The native people of the island where they’d landed, Malta, built a fire for them because of the rain and cold. As Paul was putting some sticks on the fire, a viper came out because of the heat and bit his hand. Seeing this the islanders thought that he must be a murderer whom, although he had escaped from the sea, justice would not allow to live. However when he shook the viper off into the fire and showed no ill effects, they changed their minds and said that he must be a god.
The chief official of Malta, Publius, entertained the shipwrecked travelers for three days. His father was suffering with fever and dysentery, symptoms of an infection caused by goat’s milk called Malta fever. Paul visited him, prayed, and putting his hands on him healed him. Then the rest of the sick on the island came and were cured. As a result the islanders honoured the travelers and when they were ready to sail provided them with supplies for the remainder of their journey.
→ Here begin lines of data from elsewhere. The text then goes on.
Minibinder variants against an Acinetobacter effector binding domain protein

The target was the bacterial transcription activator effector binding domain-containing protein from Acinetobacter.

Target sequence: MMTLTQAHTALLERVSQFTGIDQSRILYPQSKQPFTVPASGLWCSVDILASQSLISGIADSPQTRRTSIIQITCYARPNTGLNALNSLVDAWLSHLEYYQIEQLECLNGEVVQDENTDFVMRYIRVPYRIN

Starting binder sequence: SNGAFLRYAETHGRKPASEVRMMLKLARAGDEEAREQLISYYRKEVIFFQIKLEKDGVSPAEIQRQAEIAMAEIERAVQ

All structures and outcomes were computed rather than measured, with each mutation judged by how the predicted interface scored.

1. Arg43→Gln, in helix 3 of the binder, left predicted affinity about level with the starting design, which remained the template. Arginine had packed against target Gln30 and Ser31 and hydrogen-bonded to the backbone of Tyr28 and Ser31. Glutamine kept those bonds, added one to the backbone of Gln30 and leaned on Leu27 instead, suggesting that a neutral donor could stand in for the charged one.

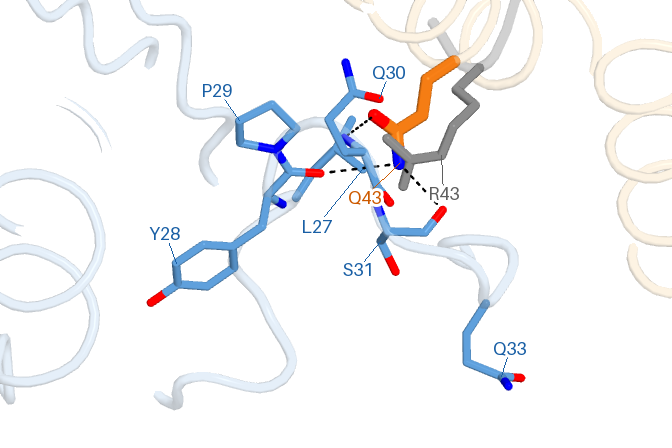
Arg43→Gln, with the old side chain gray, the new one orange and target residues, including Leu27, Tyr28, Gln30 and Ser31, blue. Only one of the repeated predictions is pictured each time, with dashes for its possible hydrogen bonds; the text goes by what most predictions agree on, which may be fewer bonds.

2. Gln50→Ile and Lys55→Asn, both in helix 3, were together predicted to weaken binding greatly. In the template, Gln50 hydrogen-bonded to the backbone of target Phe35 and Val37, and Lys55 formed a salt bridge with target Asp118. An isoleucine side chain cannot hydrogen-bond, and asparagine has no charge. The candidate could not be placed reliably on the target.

Richard N. Longenecker comments: “From what Luke tells us it seems that Paul may have looked on his stay in Malta as a high point in his ministry—a time of blessing when God worked in marvelous ways, despite the shipwreck and his still being a prisoner. God seems, through the experiences at Malta, to have been refreshing Paul’s spirit after the two relatively bleak years at Caesarea and the disastrous time at sea and preparing him for his witness in Rome” (”The Acts of the Apostles” in The Expositor’s Bible Commentary, volume 9 (Grand Rapids, Michigan: Zondervan Publishing Company, 1981, page 565).